The Federal Reserve (US Fed) is done watching inflation run away and has made it a priority to cool down one of its biggest drivers: the housing market. With rising mortgage rates, Americans will not have the easy money to purchase real estate which is expected to cool down the real estate in the US.

  • In December, the average 30-year fixed mortgage rate sat at 3.11%. That rate is up to 5.27%—its highest level since 2009.

  • During much of the pandemic's housing boom, historically low mortgages shielded homebuyers, to a degree, even as home prices shot up nearly 35% over the past two years.

  •  An analysis provided by Moody’s Analytics finds that 96% of regional housing markets are overvalued, and 27% of markets are overvalued by more than 30%.
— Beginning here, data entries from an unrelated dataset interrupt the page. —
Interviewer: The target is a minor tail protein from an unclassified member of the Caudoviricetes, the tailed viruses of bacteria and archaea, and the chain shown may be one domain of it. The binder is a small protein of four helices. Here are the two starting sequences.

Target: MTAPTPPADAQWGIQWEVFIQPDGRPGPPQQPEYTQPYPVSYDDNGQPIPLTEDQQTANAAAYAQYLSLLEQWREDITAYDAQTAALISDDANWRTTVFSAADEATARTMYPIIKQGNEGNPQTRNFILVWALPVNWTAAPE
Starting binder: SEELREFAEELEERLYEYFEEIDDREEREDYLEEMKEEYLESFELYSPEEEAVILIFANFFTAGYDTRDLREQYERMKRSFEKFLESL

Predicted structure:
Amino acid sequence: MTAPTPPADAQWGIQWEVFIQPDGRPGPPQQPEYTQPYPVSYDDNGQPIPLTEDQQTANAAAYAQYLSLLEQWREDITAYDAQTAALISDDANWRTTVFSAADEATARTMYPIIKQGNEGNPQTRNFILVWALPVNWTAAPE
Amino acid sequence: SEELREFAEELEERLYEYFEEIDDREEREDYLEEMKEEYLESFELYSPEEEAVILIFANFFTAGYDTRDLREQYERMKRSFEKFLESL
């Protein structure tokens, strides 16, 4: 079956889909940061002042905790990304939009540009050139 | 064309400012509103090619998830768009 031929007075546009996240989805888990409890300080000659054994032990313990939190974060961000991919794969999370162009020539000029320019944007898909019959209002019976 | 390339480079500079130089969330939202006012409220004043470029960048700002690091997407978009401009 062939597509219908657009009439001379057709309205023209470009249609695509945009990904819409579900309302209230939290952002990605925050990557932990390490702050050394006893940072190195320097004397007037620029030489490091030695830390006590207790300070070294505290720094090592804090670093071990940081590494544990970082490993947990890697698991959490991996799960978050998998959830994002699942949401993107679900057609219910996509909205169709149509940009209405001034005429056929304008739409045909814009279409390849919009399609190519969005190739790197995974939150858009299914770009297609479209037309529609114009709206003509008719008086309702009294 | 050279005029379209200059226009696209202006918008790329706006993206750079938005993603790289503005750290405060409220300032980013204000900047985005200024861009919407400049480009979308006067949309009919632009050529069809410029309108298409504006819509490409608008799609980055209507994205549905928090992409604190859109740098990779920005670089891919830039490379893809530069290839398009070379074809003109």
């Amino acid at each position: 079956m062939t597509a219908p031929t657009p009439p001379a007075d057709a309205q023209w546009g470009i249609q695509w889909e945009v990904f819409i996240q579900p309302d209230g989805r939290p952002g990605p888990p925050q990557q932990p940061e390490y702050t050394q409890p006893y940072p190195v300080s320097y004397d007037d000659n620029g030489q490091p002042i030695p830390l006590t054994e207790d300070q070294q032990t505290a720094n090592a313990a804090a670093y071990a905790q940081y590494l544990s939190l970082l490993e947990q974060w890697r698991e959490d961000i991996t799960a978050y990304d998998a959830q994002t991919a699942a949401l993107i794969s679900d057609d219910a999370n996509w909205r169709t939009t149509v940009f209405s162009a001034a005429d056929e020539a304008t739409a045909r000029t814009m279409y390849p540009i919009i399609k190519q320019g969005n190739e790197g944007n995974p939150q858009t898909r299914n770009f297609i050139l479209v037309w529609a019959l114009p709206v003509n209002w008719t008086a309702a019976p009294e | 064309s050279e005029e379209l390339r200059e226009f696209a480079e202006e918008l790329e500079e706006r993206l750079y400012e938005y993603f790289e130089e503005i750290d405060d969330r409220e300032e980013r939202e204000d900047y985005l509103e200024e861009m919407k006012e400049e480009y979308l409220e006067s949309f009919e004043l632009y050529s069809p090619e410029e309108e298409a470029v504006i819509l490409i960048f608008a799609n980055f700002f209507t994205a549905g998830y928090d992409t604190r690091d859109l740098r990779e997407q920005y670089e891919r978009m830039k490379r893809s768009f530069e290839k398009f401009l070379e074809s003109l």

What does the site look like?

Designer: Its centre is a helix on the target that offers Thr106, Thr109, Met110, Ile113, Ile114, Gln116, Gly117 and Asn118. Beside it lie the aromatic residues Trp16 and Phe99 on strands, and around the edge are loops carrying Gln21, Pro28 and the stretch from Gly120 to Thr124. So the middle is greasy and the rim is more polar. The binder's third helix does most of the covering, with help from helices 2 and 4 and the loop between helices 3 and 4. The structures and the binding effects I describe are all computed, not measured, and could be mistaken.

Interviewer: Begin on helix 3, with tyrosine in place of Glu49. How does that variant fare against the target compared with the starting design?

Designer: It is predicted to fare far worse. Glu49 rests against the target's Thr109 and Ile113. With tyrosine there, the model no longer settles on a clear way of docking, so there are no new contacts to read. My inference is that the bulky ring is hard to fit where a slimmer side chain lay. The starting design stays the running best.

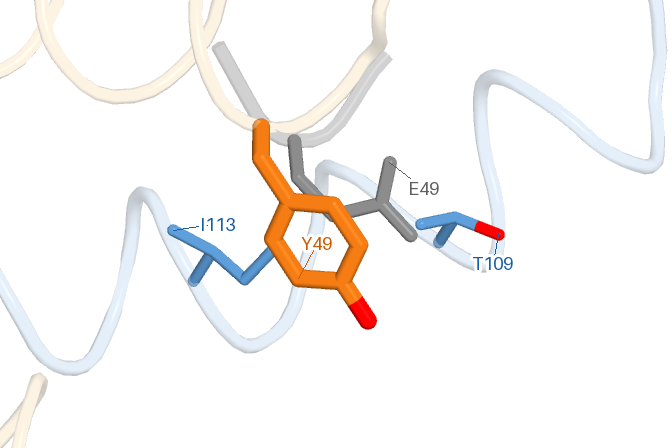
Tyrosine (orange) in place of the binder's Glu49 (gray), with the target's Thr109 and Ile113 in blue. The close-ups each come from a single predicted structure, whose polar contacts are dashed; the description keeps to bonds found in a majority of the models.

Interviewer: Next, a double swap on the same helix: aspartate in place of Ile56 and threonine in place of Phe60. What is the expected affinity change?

  • The most overpriced markets are Boise (by 75%); Austin (66%); Ogden, Utah (63%); Las Vegas (60%); and Atlanta (60%).
  • Case in point: The metros of New York City and San Francisco are overpriced by just 3% and 13%, respectively.



Why did the market rates of houses move up?

  • Work-from-home made houses more important than ever
  • Home prices continued to rise to create a Giffen effect on the population which created a FOMO effect on them, coaxing them to purchase a property
  • Demand is concentrated in specific areas, especially the suburbs as the rates in metro cities like NYC and Detroit were already high.
  • Inflation forced people to buy real assets like houses
  • The migration to suburbs to find peace and better quality of life has become more real than before during the pandemic
  • The continuous increase in housing prices has also reduced the supply of houses in the market. Homeowners are unwilling to sell their houses even though the prices have started to cool down from March.
  • The price of labour, housing materials and other expenses have also risen sharply in recent times

Monthly supply of houses in the US

30-Year Fixed-Rate Mortgage Average in the United States


As per JP Morgan, the nationwide nominal house price index is now 40% above its 2012 low-point and 4% above the peak reached in 2006.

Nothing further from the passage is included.